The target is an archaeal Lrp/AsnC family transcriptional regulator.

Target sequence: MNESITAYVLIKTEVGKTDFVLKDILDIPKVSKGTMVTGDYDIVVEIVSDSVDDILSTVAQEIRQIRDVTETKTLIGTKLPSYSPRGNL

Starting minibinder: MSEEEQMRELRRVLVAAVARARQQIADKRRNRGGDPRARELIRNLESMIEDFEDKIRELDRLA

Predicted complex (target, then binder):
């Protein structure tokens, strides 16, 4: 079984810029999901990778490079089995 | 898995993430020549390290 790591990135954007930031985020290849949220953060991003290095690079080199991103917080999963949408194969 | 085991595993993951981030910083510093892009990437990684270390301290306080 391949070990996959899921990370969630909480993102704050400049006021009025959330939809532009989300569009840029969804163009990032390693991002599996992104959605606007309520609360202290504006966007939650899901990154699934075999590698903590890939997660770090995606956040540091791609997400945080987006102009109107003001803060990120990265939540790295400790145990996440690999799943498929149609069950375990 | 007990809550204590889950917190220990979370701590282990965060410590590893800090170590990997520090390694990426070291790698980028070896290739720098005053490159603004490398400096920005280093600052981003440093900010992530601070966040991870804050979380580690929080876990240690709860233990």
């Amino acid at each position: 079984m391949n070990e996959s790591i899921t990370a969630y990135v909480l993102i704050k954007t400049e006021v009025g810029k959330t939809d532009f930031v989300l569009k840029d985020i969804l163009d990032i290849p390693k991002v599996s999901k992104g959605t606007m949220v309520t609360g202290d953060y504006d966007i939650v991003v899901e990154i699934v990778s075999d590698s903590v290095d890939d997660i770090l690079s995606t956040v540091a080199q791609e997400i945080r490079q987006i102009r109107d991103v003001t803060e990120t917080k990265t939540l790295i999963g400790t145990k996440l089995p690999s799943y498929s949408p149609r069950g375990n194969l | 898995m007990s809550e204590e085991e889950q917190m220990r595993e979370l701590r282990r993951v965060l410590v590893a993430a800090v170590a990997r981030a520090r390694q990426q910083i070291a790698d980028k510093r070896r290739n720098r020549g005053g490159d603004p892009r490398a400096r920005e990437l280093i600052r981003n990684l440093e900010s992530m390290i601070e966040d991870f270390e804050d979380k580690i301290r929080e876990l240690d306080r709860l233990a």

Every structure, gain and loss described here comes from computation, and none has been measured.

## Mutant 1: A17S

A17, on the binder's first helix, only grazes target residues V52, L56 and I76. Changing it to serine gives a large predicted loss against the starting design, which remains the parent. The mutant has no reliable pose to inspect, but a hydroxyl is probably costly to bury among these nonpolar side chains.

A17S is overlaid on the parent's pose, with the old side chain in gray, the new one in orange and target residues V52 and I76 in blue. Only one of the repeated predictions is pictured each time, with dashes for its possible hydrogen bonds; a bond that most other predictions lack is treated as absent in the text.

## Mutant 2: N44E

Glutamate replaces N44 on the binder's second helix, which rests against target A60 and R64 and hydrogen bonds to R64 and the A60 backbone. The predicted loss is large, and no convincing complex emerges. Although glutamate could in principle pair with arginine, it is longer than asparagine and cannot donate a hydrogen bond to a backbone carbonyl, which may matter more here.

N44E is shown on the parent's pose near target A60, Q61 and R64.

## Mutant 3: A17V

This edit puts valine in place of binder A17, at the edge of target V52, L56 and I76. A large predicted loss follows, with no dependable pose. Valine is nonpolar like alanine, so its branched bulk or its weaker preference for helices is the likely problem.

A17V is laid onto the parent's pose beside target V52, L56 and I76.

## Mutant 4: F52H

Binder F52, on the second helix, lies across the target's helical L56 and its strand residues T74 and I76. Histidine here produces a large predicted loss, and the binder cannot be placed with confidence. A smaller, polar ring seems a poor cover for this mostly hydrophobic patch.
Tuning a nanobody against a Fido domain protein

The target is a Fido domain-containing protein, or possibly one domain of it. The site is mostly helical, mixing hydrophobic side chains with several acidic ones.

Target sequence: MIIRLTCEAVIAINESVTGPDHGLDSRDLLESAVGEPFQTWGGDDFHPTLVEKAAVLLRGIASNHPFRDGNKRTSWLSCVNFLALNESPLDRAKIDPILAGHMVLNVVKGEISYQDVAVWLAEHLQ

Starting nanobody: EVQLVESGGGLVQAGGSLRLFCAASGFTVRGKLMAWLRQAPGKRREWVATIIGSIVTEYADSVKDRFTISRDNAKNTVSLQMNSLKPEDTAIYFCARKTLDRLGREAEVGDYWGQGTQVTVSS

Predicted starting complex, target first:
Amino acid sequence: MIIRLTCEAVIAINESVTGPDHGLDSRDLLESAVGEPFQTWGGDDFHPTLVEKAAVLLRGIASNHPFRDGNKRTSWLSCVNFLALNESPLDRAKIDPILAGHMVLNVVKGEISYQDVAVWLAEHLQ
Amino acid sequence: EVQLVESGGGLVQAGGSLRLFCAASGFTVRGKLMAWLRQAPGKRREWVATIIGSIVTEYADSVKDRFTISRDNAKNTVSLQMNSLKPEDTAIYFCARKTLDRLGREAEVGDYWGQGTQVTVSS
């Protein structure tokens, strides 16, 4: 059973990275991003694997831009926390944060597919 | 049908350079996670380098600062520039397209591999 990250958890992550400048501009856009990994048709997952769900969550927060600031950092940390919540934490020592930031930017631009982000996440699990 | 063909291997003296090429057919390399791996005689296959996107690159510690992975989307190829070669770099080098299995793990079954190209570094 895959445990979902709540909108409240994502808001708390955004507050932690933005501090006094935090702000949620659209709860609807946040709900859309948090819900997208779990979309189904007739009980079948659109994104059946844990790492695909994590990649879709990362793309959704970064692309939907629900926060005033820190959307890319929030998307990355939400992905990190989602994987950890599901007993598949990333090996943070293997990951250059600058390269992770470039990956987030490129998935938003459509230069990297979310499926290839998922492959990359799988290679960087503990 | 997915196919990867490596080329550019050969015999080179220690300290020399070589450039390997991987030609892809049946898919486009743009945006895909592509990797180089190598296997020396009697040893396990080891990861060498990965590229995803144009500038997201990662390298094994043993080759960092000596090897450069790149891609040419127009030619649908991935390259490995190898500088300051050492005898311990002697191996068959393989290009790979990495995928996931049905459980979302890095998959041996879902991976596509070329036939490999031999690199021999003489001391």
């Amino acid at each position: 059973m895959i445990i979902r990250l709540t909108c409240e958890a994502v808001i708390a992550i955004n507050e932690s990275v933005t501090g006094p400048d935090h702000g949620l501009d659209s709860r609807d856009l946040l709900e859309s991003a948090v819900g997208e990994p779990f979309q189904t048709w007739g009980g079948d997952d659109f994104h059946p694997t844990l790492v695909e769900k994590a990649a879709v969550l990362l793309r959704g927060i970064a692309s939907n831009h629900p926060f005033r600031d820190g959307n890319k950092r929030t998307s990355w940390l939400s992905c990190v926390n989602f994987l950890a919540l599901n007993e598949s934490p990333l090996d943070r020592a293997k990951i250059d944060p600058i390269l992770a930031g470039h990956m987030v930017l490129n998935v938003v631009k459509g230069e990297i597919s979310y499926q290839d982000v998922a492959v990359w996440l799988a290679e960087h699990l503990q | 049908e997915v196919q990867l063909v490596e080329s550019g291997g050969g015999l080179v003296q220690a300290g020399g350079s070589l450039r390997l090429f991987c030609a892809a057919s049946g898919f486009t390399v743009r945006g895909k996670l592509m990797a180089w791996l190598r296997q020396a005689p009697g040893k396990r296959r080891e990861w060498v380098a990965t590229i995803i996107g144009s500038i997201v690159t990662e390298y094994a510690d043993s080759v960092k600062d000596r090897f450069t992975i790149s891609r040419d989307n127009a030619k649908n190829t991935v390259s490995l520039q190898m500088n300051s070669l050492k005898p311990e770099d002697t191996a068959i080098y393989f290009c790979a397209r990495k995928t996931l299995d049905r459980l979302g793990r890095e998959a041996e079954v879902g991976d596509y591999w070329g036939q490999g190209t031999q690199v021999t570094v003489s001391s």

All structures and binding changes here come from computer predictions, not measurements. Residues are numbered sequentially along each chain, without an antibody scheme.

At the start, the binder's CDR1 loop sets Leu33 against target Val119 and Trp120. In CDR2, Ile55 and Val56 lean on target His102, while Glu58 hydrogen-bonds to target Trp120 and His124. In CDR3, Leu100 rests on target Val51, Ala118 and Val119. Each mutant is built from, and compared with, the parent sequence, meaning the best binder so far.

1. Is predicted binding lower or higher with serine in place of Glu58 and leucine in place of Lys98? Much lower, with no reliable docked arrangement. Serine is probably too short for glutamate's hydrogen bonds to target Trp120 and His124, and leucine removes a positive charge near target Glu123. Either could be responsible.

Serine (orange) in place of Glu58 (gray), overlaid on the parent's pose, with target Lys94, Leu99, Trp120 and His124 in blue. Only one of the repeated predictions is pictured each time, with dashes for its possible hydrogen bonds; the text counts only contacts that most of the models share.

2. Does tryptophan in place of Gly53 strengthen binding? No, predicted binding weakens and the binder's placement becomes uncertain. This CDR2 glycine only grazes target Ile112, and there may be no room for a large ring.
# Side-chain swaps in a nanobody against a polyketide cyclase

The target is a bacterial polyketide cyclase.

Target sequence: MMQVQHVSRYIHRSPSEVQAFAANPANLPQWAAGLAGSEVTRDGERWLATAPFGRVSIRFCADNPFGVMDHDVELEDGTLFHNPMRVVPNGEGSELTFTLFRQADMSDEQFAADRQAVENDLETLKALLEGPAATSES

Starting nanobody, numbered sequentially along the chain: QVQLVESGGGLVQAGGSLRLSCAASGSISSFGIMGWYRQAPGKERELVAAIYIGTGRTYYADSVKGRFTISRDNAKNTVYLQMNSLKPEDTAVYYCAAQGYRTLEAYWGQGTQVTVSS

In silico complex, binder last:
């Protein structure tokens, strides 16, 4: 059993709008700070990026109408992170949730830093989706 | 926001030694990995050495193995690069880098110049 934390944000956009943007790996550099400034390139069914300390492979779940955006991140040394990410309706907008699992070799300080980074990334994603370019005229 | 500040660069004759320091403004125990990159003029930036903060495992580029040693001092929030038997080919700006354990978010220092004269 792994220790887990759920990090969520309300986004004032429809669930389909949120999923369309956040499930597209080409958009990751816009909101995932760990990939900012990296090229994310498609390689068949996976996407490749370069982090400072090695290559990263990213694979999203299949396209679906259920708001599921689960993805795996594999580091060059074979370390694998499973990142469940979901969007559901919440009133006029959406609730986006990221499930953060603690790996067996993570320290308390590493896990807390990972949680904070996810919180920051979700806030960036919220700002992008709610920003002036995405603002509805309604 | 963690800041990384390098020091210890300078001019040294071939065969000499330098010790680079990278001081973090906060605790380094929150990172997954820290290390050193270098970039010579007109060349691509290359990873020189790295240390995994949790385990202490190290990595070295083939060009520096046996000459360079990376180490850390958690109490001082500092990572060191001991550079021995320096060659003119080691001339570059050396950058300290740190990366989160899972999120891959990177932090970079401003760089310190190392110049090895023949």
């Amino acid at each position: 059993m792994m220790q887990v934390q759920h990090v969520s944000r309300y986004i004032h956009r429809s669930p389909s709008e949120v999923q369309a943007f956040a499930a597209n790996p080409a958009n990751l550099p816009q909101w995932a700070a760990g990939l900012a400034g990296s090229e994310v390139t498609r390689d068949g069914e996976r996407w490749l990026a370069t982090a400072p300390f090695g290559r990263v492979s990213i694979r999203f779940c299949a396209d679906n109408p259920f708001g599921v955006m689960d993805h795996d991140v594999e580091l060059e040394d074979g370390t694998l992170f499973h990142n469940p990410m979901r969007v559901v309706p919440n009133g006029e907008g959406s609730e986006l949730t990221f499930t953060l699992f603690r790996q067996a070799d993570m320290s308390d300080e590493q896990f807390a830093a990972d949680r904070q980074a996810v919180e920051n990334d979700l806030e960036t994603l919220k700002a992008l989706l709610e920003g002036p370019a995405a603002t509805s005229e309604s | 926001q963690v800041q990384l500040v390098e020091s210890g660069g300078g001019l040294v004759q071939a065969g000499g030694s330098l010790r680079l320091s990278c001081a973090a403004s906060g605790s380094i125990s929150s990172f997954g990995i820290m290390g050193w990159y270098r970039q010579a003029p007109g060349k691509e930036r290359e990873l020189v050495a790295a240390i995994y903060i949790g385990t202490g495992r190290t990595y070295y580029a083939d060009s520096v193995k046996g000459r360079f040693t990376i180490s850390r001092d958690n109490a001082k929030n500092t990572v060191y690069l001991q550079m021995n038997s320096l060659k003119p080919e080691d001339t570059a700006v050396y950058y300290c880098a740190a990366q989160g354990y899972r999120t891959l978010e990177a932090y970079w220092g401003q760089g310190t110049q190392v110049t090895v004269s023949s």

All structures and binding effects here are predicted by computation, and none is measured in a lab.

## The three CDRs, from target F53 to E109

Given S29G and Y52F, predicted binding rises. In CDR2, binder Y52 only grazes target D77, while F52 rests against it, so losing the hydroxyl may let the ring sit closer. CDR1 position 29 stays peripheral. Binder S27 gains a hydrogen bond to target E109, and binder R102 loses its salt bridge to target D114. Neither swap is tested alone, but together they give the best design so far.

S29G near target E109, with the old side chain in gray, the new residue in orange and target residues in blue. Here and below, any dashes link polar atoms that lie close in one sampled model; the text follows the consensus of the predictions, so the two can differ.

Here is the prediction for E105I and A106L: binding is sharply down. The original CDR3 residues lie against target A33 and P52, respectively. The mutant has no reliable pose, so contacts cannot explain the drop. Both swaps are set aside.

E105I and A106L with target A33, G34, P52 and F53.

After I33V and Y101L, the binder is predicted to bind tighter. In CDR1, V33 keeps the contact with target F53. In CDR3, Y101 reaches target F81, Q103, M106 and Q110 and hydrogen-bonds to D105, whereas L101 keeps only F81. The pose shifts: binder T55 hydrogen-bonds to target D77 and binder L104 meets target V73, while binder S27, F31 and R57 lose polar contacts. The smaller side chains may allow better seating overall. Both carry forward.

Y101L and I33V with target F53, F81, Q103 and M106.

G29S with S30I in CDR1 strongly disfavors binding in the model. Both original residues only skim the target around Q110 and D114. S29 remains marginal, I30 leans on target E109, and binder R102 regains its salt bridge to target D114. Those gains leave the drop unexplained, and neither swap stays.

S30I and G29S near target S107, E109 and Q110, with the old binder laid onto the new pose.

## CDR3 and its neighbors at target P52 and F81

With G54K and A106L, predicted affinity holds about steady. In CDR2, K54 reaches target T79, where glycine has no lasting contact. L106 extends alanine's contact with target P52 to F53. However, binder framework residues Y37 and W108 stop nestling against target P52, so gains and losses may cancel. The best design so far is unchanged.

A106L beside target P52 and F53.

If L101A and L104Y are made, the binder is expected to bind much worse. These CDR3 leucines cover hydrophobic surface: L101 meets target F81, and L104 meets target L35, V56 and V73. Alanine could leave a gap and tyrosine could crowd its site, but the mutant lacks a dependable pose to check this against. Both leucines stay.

### Activity
Could you transcribe the entries above word for word, from the line with "N44E is shown" down to the line with "Tuning a nanobody", keeping both?

### Finished exercise
N44E is shown on the parent's pose near target A60, Q61 and R64.

## Mutant 3: A17V

This edit puts valine in place of binder A17, at the edge of target V52, L56 and I76. A large predicted loss follows, with no dependable pose. Valine is nonpolar like alanine, so its branched bulk or its weaker preference for helices is the likely problem.

A17V is laid onto the parent's pose beside target V52, L56 and I76.

## Mutant 4: F52H

Binder F52, on the second helix, lies across the target's helical L56 and its strand residues T74 and I76. Histidine here produces a large predicted loss, and the binder cannot be placed with confidence. A smaller, polar ring seems a poor cover for this mostly hydrophobic patch.
Tuning a nanobody against a Fido domain protein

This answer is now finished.